The angular power spectrum of the anisotropy of the CMB
contains information about the formation of the Universe and its
current contents. This angular power spectrum is a plot of how much
the temperature varies from point to point on the sky (the y-axis
variable) vs. the angular frequency ell (the x-axis
variable). Ell=10 means that there are ten cycles in the fluctuation
around the whole sky, while ell=100 means that there are 100 cycles
around the sky.
Many groups are trying the measure the angular power spectrum, and
this data is expected to answer fundamental questions about the nature
of the Universe. So it gets into the newspapers often, from the
COBE results in April 1992 to the BOOMERanG results in April 2000.
The current status of microwave background anisotropy measurements in my
compilation from the literature has 95 data points from 25 experiments.

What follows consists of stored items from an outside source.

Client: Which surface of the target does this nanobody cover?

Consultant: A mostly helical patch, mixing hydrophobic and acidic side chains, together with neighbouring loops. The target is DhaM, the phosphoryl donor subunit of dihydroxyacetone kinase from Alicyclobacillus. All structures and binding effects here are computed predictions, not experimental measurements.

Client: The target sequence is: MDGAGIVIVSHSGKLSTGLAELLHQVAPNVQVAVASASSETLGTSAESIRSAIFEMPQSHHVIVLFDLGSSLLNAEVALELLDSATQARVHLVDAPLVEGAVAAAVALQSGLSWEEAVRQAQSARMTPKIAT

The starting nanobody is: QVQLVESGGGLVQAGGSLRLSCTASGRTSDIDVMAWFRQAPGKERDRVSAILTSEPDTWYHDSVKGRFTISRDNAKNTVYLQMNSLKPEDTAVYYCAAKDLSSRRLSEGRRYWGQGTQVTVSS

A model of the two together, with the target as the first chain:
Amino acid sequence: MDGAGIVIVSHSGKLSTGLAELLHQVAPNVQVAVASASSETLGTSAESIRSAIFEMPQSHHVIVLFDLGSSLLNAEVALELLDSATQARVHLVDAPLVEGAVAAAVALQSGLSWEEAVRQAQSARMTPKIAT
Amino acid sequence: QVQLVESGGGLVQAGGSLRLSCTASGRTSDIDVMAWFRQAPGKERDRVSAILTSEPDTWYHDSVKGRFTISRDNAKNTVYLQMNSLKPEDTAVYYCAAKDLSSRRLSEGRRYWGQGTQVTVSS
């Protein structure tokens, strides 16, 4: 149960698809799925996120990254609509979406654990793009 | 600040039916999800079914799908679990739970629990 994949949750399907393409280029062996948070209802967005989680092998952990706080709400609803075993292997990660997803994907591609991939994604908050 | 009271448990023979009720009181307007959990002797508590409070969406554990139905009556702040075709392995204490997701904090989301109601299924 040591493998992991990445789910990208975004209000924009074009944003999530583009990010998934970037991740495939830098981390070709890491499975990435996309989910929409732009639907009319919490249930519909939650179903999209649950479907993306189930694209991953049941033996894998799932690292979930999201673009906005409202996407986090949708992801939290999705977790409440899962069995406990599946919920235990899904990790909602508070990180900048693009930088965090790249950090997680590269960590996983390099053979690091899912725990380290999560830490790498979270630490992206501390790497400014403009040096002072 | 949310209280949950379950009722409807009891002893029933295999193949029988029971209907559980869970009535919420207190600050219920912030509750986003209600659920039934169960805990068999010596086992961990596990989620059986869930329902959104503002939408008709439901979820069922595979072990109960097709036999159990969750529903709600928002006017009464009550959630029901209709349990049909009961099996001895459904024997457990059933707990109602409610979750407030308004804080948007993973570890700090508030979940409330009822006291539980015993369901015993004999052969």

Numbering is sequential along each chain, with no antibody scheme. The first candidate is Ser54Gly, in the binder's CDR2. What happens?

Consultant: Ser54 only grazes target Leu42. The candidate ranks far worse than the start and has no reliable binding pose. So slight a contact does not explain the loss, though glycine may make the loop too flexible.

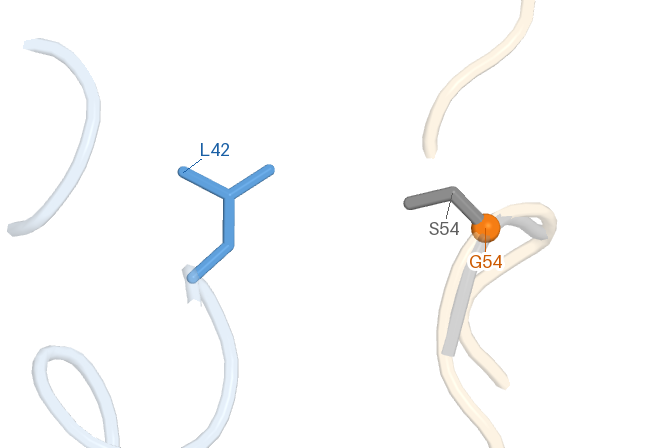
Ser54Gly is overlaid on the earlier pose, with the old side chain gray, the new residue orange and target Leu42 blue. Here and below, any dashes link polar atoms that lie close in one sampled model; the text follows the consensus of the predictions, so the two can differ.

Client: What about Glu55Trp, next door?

These are all plotted in the figure below:
But if we bin and average the data points
using a running weighted median we get the figure below which
agrees well with the standard
The yellow band in these figures is the expected noise from the MAP mission which is scheduled for launch in 2001. By doing an all-sky measurement, MAP will provide the best possible anisotropy measurements in the angular frequency range ell < 400, and will thus definitely clean up the messy region between ell = 20 and ell = 100 in the current data. For angular frequencies from 100 < ell < 250 there is already a large amount of ground-based and balloon-borne data, with more to come, but MAP will provide data with much improved sensitivity out to ell = 1000. This will provide an independent way to measure the cosmological constant which has been suggested by observations of supernovae. Even though the width of the yellow band is invisible on the figure for 400 < ell < 1000, MAP will in fact be radiometer noise limited in this band. The European space mission Planck, to be launched in 2007, will provide much better data than MAP over the range of angular frequencies 600 < ell < 2000.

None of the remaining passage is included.